AIM OF THE EXERCISE:
Return the full set of entries precisely. Do not carry over any pictures.

═══ INFORMATION PROVIDED

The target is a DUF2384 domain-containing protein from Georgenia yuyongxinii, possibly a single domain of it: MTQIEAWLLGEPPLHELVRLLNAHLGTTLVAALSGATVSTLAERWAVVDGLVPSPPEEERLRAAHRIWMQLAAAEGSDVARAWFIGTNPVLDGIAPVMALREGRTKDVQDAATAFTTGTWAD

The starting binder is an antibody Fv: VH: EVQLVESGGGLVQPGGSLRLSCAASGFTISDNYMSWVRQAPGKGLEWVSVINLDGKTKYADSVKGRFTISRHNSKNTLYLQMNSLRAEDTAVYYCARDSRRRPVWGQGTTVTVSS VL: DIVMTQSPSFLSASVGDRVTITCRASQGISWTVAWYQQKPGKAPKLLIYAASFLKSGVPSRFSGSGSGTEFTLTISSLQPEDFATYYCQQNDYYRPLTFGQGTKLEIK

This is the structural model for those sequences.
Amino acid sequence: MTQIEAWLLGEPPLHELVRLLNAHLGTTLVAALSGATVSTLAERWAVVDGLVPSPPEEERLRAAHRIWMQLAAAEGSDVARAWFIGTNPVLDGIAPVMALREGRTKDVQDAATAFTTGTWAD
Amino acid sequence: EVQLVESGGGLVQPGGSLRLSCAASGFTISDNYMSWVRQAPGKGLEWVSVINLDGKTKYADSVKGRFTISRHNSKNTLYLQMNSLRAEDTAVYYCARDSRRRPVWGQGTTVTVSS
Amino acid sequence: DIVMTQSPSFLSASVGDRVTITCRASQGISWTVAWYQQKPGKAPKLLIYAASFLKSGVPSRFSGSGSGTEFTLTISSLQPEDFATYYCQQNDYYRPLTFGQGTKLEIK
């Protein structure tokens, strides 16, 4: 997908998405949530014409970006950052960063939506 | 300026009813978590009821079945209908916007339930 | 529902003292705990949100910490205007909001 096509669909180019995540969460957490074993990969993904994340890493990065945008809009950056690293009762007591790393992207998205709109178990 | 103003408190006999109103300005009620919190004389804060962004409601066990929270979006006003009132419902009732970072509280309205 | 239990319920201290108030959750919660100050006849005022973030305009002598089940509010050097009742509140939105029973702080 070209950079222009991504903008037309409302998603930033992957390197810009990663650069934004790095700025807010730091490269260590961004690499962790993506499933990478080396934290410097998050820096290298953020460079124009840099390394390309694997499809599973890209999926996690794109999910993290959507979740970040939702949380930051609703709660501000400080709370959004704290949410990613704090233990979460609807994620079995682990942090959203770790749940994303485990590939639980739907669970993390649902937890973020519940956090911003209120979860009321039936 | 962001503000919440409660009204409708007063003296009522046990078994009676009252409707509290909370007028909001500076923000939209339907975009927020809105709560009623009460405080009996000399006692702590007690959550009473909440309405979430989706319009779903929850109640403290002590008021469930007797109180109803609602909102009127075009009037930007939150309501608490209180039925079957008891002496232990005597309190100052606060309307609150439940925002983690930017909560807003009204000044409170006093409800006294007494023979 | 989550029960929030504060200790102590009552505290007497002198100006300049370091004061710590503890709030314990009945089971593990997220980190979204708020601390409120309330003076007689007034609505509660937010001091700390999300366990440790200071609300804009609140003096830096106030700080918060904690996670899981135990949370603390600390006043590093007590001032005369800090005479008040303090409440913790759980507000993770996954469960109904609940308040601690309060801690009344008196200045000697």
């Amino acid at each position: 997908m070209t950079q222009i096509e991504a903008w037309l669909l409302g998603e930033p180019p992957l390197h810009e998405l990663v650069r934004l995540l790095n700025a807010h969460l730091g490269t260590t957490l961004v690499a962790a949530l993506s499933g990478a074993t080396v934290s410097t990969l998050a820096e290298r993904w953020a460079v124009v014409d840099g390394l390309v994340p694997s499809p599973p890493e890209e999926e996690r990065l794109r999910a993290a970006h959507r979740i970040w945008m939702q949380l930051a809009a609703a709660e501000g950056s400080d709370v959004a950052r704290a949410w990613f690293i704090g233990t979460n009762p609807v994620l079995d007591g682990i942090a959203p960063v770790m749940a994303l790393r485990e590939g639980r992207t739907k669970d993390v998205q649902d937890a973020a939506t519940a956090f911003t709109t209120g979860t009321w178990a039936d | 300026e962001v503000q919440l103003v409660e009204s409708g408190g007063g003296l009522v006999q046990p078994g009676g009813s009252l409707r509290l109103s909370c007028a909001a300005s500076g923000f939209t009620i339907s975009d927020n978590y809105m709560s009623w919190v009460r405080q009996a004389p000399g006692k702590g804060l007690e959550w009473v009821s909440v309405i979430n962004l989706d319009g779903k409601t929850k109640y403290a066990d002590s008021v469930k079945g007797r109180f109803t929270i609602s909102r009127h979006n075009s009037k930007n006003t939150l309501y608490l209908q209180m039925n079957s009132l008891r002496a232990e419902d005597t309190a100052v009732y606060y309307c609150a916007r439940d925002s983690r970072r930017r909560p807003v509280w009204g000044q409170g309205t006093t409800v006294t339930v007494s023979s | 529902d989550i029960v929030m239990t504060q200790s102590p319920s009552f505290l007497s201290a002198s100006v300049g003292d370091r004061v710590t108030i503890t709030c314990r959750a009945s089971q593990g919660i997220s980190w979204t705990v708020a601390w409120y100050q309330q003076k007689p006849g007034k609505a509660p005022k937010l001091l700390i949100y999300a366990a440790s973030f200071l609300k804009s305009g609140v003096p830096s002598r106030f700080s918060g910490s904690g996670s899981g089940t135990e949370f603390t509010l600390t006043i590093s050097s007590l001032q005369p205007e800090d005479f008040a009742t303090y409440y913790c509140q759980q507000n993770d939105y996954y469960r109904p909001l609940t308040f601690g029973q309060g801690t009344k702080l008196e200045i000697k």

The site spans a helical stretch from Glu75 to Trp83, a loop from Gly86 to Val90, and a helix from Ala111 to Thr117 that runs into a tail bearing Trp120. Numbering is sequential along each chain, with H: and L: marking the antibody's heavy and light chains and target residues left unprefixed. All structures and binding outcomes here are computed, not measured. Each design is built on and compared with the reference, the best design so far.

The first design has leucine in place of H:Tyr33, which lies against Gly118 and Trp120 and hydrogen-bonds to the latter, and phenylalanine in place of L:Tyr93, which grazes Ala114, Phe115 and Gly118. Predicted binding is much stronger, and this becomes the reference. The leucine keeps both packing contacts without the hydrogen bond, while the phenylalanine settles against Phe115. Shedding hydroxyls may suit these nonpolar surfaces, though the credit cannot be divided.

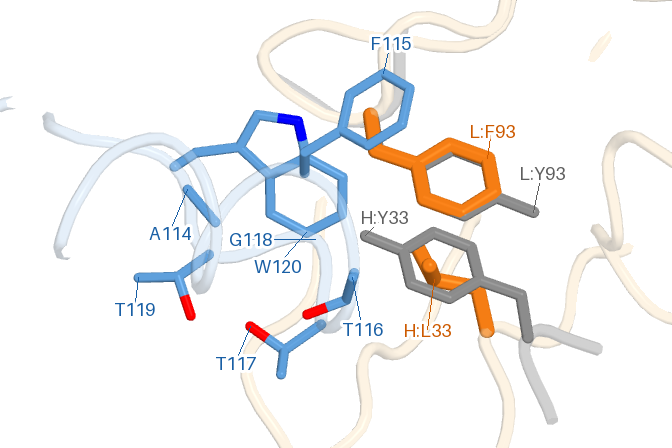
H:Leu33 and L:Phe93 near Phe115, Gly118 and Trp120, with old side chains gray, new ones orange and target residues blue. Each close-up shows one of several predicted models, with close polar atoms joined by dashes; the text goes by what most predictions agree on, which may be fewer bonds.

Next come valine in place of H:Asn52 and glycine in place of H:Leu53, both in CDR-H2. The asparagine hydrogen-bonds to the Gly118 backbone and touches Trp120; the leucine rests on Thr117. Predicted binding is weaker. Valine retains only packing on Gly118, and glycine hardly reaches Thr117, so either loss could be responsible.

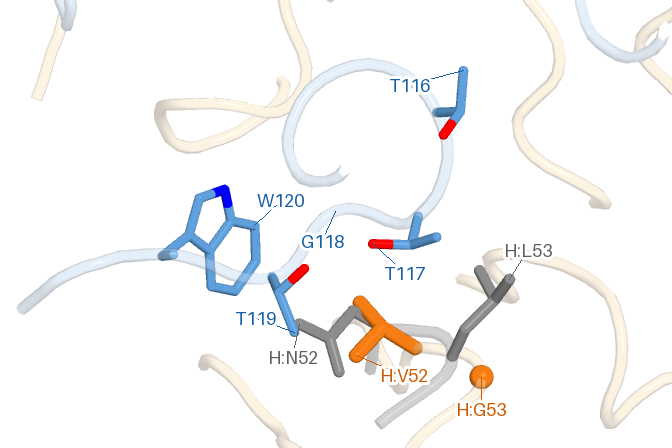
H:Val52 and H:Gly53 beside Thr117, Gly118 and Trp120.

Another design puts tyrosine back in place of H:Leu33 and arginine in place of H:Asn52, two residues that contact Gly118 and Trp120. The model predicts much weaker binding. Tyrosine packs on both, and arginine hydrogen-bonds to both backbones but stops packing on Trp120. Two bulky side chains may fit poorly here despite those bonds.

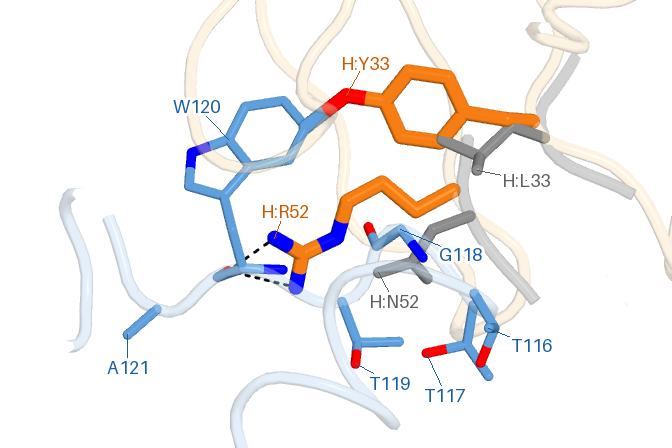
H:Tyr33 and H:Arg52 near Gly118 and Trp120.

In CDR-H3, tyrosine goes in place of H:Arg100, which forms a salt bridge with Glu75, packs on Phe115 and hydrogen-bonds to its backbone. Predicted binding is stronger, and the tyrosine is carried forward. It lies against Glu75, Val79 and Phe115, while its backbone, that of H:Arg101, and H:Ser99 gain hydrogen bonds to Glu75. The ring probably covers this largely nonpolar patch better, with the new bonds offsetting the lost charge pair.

══════

FINISHED TASK:
The target is a DUF2384 domain-containing protein from Georgenia yuyongxinii, possibly a single domain of it: MTQIEAWLLGEPPLHELVRLLNAHLGTTLVAALSGATVSTLAERWAVVDGLVPSPPEEERLRAAHRIWMQLAAAEGSDVARAWFIGTNPVLDGIAPVMALREGRTKDVQDAATAFTTGTWAD

The starting binder is an antibody Fv: VH: EVQLVESGGGLVQPGGSLRLSCAASGFTISDNYMSWVRQAPGKGLEWVSVINLDGKTKYADSVKGRFTISRHNSKNTLYLQMNSLRAEDTAVYYCARDSRRRPVWGQGTTVTVSS VL: DIVMTQSPSFLSASVGDRVTITCRASQGISWTVAWYQQKPGKAPKLLIYAASFLKSGVPSRFSGSGSGTEFTLTISSLQPEDFATYYCQQNDYYRPLTFGQGTKLEIK

This is the structural model for those sequences.
Amino acid sequence: MTQIEAWLLGEPPLHELVRLLNAHLGTTLVAALSGATVSTLAERWAVVDGLVPSPPEEERLRAAHRIWMQLAAAEGSDVARAWFIGTNPVLDGIAPVMALREGRTKDVQDAATAFTTGTWAD
Amino acid sequence: EVQLVESGGGLVQPGGSLRLSCAASGFTISDNYMSWVRQAPGKGLEWVSVINLDGKTKYADSVKGRFTISRHNSKNTLYLQMNSLRAEDTAVYYCARDSRRRPVWGQGTTVTVSS
Amino acid sequence: DIVMTQSPSFLSASVGDRVTITCRASQGISWTVAWYQQKPGKAPKLLIYAASFLKSGVPSRFSGSGSGTEFTLTISSLQPEDFATYYCQQNDYYRPLTFGQGTKLEIK
């Protein structure tokens, strides 16, 4: 997908998405949530014409970006950052960063939506 | 300026009813978590009821079945209908916007339930 | 529902003292705990949100910490205007909001 096509669909180019995540969460957490074993990969993904994340890493990065945008809009950056690293009762007591790393992207998205709109178990 | 103003408190006999109103300005009620919190004389804060962004409601066990929270979006006003009132419902009732970072509280309205 | 239990319920201290108030959750919660100050006849005022973030305009002598089940509010050097009742509140939105029973702080 070209950079222009991504903008037309409302998603930033992957390197810009990663650069934004790095700025807010730091490269260590961004690499962790993506499933990478080396934290410097998050820096290298953020460079124009840099390394390309694997499809599973890209999926996690794109999910993290959507979740970040939702949380930051609703709660501000400080709370959004704290949410990613704090233990979460609807994620079995682990942090959203770790749940994303485990590939639980739907669970993390649902937890973020519940956090911003209120979860009321039936 | 962001503000919440409660009204409708007063003296009522046990078994009676009252409707509290909370007028909001500076923000939209339907975009927020809105709560009623009460405080009996000399006692702590007690959550009473909440309405979430989706319009779903929850109640403290002590008021469930007797109180109803609602909102009127075009009037930007939150309501608490209180039925079957008891002496232990005597309190100052606060309307609150439940925002983690930017909560807003009204000044409170006093409800006294007494023979 | 989550029960929030504060200790102590009552505290007497002198100006300049370091004061710590503890709030314990009945089971593990997220980190979204708020601390409120309330003076007689007034609505509660937010001091700390999300366990440790200071609300804009609140003096830096106030700080918060904690996670899981135990949370603390600390006043590093007590001032005369800090005479008040303090409440913790759980507000993770996954469960109904609940308040601690309060801690009344008196200045000697």
């Amino acid at each position: 997908m070209t950079q222009i096509e991504a903008w037309l669909l409302g998603e930033p180019p992957l390197h810009e998405l990663v650069r934004l995540l790095n700025a807010h969460l730091g490269t260590t957490l961004v690499a962790a949530l993506s499933g990478a074993t080396v934290s410097t990969l998050a820096e290298r993904w953020a460079v124009v014409d840099g390394l390309v994340p694997s499809p599973p890493e890209e999926e996690r990065l794109r999910a993290a970006h959507r979740i970040w945008m939702q949380l930051a809009a609703a709660e501000g950056s400080d709370v959004a950052r704290a949410w990613f690293i704090g233990t979460n009762p609807v994620l079995d007591g682990i942090a959203p960063v770790m749940a994303l790393r485990e590939g639980r992207t739907k669970d993390v998205q649902d937890a973020a939506t519940a956090f911003t709109t209120g979860t009321w178990a039936d | 300026e962001v503000q919440l103003v409660e009204s409708g408190g007063g003296l009522v006999q046990p078994g009676g009813s009252l409707r509290l109103s909370c007028a909001a300005s500076g923000f939209t009620i339907s975009d927020n978590y809105m709560s009623w919190v009460r405080q009996a004389p000399g006692k702590g804060l007690e959550w009473v009821s909440v309405i979430n962004l989706d319009g779903k409601t929850k109640y403290a066990d002590s008021v469930k079945g007797r109180f109803t929270i609602s909102r009127h979006n075009s009037k930007n006003t939150l309501y608490l209908q209180m039925n079957s009132l008891r002496a232990e419902d005597t309190a100052v009732y606060y309307c609150a916007r439940d925002s983690r970072r930017r909560p807003v509280w009204g000044q409170g309205t006093t409800v006294t339930v007494s023979s | 529902d989550i029960v929030m239990t504060q200790s102590p319920s009552f505290l007497s201290a002198s100006v300049g003292d370091r004061v710590t108030i503890t709030c314990r959750a009945s089971q593990g919660i997220s980190w979204t705990v708020a601390w409120y100050q309330q003076k007689p006849g007034k609505a509660p005022k937010l001091l700390i949100y999300a366990a440790s973030f200071l609300k804009s305009g609140v003096p830096s002598r106030f700080s918060g910490s904690g996670s899981g089940t135990e949370f603390t509010l600390t006043i590093s050097s007590l001032q005369p205007e800090d005479f008040a009742t303090y409440y913790c509140q759980q507000n993770d939105y996954y469960r109904p909001l609940t308040f601690g029973q309060g801690t009344k702080l008196e200045i000697k």

The site spans a helical stretch from Glu75 to Trp83, a loop from Gly86 to Val90, and a helix from Ala111 to Thr117 that runs into a tail bearing Trp120. Numbering is sequential along each chain, with H: and L: marking the antibody's heavy and light chains and target residues left unprefixed. All structures and binding outcomes here are computed, not measured. Each design is built on and compared with the reference, the best design so far.

The first design has leucine in place of H:Tyr33, which lies against Gly118 and Trp120 and hydrogen-bonds to the latter, and phenylalanine in place of L:Tyr93, which grazes Ala114, Phe115 and Gly118. Predicted binding is much stronger, and this becomes the reference. The leucine keeps both packing contacts without the hydrogen bond, while the phenylalanine settles against Phe115. Shedding hydroxyls may suit these nonpolar surfaces, though the credit cannot be divided.

H:Leu33 and L:Phe93 near Phe115, Gly118 and Trp120, with old side chains gray, new ones orange and target residues blue. Each close-up shows one of several predicted models, with close polar atoms joined by dashes; the text goes by what most predictions agree on, which may be fewer bonds.

Next come valine in place of H:Asn52 and glycine in place of H:Leu53, both in CDR-H2. The asparagine hydrogen-bonds to the Gly118 backbone and touches Trp120; the leucine rests on Thr117. Predicted binding is weaker. Valine retains only packing on Gly118, and glycine hardly reaches Thr117, so either loss could be responsible.

H:Val52 and H:Gly53 beside Thr117, Gly118 and Trp120.

Another design puts tyrosine back in place of H:Leu33 and arginine in place of H:Asn52, two residues that contact Gly118 and Trp120. The model predicts much weaker binding. Tyrosine packs on both, and arginine hydrogen-bonds to both backbones but stops packing on Trp120. Two bulky side chains may fit poorly here despite those bonds.

H:Tyr33 and H:Arg52 near Gly118 and Trp120.

In CDR-H3, tyrosine goes in place of H:Arg100, which forms a salt bridge with Glu75, packs on Phe115 and hydrogen-bonds to its backbone. Predicted binding is stronger, and the tyrosine is carried forward. It lies against Glu75, Val79 and Phe115, while its backbone, that of H:Arg101, and H:Ser99 gain hydrogen bonds to Glu75. The ring probably covers this largely nonpolar patch better, with the new bonds offsetting the lost charge pair.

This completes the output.